Bile stained vomiting
Reduced consciousness and bulging fontanelle
Signs of infection
Advice for parents with children who have GORD?
small meals, burping regularly and not-over feeding.
Sandifer’s syndrome is a rare complication of GORD. What is it?
Brief episodes of abnormal movement associated with GORD. Torticollis and dystonia. Tx = resolvement of GORD.
What is torticolis?
-Torticollis = forceful contraction of the neck = twisting of the neck.
What is Dystonia?
-Dystonia = abnormal muscle contraction = arching of the back.
Why is it important to differentiate GORD ?
Important to differentiate this as normally babies do regurgitate as the lower oeseopahgeal sphincter is still immature therefore it is easily for stomach contents to regurg however the key thing with this is that babies will be well and growing normally
What is poor feeding in paediatrics?
Poor feeding refers to an infant or child not feeding as expected, either due to reduced intake, difficulties during feeding, or an underlying medical condition.

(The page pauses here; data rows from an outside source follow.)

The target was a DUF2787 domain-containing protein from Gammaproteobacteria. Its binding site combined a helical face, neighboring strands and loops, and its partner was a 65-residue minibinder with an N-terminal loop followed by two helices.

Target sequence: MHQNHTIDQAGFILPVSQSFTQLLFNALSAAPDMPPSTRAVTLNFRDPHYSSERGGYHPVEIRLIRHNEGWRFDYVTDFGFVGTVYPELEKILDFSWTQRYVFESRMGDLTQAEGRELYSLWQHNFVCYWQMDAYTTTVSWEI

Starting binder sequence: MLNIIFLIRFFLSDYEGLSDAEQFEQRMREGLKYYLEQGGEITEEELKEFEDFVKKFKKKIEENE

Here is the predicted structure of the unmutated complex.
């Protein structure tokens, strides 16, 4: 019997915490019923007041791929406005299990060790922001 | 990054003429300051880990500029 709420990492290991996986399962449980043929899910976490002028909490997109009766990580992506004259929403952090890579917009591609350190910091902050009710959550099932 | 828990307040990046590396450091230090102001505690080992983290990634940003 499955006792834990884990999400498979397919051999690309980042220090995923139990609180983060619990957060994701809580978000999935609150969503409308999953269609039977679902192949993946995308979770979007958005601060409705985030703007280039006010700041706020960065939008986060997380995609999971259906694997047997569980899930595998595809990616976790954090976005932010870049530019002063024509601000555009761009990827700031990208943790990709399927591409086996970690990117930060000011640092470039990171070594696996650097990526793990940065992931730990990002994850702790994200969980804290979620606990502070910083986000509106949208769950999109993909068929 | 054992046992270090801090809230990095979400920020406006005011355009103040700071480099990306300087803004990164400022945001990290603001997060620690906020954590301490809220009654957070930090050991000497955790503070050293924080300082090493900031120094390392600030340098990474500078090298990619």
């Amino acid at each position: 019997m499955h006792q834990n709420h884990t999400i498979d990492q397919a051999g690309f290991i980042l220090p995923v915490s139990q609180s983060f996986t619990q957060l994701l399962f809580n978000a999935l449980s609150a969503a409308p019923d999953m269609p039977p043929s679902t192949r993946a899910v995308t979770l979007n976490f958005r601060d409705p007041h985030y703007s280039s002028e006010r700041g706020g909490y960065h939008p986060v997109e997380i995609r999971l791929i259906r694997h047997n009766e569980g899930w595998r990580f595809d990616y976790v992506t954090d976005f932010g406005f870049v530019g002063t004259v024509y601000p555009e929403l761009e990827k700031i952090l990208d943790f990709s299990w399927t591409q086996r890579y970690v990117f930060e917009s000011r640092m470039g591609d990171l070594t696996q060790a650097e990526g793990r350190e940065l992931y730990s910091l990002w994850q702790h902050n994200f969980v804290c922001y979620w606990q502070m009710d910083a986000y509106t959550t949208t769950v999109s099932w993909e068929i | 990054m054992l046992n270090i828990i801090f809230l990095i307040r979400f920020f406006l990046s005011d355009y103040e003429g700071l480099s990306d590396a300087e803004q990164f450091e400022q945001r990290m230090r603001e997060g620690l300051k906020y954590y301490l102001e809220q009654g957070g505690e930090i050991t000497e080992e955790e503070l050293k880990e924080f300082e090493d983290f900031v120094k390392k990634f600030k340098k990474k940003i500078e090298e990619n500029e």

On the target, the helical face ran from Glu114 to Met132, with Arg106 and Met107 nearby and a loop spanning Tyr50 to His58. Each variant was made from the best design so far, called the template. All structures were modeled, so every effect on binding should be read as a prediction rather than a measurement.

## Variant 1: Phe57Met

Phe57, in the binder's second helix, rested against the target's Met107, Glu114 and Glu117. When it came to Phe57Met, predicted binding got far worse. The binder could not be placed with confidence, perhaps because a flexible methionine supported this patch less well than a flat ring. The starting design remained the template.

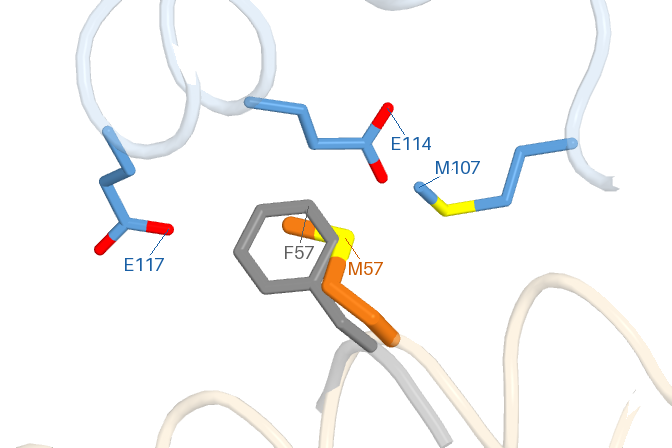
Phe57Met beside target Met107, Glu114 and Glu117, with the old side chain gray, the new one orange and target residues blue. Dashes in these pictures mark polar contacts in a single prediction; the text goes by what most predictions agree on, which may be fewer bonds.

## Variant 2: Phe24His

Poor feeding in infants is characterized by ________ intake or difficulties during ________.
Reduced; feeding
What are some common causes of poor feeding in infants?
Infection (e.g., sepsis, UTI, respiratory infections).

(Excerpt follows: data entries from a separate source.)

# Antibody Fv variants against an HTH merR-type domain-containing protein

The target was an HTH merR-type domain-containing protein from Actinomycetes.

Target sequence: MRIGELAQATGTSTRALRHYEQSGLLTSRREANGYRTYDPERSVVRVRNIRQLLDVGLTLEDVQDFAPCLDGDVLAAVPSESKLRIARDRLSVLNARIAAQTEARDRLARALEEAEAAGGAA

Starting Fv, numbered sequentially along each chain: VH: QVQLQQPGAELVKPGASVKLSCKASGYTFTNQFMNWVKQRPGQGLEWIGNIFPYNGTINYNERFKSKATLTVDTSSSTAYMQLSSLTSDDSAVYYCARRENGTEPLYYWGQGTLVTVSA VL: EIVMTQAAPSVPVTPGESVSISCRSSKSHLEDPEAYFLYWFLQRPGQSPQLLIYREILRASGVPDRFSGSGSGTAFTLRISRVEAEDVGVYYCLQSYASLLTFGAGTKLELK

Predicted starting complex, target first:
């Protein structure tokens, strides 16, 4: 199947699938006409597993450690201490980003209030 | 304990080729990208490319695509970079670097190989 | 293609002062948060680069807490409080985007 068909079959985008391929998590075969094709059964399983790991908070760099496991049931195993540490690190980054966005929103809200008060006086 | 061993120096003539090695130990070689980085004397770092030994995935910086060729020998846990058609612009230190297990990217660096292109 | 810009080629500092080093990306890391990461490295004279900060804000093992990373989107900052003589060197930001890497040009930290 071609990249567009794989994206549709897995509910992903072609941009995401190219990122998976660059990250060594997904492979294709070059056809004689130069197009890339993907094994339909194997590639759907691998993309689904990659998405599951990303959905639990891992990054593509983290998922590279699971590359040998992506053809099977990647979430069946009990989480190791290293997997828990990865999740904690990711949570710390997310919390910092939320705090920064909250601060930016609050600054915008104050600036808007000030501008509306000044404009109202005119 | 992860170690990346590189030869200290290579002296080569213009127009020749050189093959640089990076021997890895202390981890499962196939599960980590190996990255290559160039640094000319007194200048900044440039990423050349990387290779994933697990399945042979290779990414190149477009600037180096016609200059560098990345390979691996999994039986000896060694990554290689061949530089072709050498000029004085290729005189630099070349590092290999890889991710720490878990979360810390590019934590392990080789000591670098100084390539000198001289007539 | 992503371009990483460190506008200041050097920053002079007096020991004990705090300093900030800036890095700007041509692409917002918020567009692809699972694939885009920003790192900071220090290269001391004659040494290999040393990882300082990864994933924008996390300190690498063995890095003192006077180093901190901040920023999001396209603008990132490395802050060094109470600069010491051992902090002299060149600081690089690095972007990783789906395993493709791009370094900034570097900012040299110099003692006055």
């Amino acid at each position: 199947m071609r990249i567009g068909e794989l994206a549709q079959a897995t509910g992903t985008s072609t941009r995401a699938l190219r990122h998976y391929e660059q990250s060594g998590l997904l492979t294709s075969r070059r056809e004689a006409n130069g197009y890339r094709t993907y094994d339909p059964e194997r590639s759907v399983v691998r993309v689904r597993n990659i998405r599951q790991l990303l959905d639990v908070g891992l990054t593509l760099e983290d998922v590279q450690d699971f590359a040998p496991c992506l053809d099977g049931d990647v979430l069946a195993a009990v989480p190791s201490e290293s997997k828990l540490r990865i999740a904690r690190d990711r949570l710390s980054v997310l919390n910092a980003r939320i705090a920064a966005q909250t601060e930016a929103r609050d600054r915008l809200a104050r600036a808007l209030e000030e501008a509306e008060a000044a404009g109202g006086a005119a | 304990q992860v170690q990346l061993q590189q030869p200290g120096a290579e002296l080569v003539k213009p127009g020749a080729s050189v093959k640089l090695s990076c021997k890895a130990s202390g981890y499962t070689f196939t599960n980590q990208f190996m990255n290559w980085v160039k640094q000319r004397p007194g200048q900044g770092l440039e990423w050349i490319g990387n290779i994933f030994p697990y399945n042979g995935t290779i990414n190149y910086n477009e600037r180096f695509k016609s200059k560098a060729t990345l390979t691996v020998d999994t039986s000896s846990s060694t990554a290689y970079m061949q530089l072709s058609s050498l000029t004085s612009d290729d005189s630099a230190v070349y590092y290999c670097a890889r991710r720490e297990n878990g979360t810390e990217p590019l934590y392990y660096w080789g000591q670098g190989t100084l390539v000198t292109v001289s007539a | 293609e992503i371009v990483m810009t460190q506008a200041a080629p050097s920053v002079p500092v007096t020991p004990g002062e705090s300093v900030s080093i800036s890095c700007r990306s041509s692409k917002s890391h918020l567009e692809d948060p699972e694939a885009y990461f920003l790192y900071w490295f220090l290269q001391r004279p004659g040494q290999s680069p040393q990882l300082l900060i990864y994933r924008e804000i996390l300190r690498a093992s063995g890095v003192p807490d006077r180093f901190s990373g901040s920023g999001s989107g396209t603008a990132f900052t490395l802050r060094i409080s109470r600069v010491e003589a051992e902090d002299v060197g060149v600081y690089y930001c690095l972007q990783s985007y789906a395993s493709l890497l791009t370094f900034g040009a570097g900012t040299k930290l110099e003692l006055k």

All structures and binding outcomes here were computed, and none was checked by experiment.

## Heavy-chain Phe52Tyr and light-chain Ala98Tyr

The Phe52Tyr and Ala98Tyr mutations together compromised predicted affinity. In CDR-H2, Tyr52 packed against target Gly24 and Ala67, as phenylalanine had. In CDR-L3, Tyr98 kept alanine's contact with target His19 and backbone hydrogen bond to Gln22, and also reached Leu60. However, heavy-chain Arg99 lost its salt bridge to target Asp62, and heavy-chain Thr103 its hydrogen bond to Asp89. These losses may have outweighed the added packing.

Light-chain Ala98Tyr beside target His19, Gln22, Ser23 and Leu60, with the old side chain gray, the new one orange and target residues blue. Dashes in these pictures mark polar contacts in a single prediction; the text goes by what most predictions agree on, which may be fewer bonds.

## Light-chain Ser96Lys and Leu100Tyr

Gastroesophageal reflux disease (GERD).
Congenital heart disease.
Neurological conditions (e.g., cerebral palsy).
Structural abnormalities (e.g., cleft palate).
Feeding aversion or maternal factors (e.g., poor latch, inadequate milk supply).

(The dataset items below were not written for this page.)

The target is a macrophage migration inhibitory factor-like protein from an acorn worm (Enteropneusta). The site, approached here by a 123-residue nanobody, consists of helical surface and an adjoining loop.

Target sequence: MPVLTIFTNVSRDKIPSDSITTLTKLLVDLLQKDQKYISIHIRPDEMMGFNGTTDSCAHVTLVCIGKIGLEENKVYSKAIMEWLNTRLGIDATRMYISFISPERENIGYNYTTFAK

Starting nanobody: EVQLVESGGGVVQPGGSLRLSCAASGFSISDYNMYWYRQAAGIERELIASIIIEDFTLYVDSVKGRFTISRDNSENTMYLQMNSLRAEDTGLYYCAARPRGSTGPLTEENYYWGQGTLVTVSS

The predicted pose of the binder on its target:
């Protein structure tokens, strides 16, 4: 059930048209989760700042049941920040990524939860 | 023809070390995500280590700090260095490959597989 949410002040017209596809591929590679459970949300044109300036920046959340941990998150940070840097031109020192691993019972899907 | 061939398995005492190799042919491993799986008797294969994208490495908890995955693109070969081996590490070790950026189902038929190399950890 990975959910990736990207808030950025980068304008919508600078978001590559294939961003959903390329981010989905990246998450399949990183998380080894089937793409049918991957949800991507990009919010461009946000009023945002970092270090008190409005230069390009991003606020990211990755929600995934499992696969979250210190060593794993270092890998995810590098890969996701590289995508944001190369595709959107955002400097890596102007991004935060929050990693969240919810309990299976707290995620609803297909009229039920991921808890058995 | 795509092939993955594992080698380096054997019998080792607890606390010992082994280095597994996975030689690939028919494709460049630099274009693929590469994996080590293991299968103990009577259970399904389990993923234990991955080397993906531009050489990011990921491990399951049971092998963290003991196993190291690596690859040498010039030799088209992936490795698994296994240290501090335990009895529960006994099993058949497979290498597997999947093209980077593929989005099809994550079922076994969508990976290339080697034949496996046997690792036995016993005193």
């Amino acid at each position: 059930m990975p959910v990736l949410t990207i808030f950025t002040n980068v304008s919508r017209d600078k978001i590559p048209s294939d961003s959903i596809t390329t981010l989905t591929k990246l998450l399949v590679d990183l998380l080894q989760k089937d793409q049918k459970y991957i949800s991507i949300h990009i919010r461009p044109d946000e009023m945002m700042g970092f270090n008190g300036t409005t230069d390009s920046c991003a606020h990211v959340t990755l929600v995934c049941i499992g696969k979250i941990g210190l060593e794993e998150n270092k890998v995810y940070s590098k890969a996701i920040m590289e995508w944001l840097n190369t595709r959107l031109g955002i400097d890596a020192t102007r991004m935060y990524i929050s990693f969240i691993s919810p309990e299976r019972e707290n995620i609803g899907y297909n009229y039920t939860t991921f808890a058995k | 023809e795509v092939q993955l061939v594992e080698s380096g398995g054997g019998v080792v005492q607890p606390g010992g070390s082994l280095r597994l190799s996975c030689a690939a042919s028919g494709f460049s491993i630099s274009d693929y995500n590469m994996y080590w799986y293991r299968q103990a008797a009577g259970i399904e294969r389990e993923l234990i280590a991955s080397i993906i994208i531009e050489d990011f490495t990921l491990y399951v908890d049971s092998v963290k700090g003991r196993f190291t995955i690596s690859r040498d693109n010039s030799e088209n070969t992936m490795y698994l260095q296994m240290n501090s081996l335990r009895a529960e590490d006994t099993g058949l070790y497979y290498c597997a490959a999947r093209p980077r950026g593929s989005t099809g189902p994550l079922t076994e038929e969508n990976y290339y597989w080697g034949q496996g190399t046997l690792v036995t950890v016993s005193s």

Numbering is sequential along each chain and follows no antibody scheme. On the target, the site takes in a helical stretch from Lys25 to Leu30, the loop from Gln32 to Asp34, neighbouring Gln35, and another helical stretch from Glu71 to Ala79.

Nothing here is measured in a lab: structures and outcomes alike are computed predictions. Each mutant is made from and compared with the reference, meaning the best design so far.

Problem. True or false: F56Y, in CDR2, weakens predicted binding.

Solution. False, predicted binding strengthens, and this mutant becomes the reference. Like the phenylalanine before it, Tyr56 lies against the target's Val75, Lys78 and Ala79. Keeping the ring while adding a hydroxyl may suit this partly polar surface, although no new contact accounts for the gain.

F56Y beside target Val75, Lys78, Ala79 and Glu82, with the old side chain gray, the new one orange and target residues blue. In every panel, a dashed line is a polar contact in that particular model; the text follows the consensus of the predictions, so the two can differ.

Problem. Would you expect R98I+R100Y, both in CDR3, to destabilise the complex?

Congenital ________ disease and ________ reflux are common causes of poor feeding in infants.
Heart; gastroesophageal
What are some red flags associated with poor feeding in infants?
Lethargy or drowsiness.
Persistent vomiting.
Poor weight gain or weight loss.
Signs of dehydration (e.g., sunken fontanelle, reduced wet nappies).
Difficulty breathing.
Cyanosis or pallor.
Red flags in poor feeding include lethargy, ________ gain, and signs of ________.
Poor weight; dehydration
What key points should be included in the history of a child with poor feeding?
Feeding history (frequency, duration, difficulties).
Associated symptoms (e.g., vomiting, cough, fever).
Growth and development milestones.
Antenatal and birth history.
Family history of conditions affecting feeding.
A detailed history for poor feeding should include ________ history and associated ________.
Feeding; symptoms
What are some physical examination findings to look for in poor feeding?
Signs of dehydration (e.g., dry mucous membranes, sunken eyes).
Growth parameters (e.g., weight, length, head circumference).
Respiratory distress (e.g., tachypnoea, intercostal recession).
Cardiac murmurs or cyanosis.
Neurological signs (e.g., abnormal tone, reflexes).
Structural abnormalities (e.g., cleft palate).
A physical examination for poor feeding should assess for signs of ________, respiratory distress, and ________ abnormalities.
Dehydration; structural
What investigations might be indicated for an infant with poor feeding?
Blood tests: FBC, CRP, blood glucose, electrolytes.
Urine analysis: To rule out UTI.
Echocardiogram: If congenital heart disease is suspected.
Swallow study: For structural abnormalities or aspiration.
Imaging: Chest X-ray or brain imaging if neurological causes are suspected.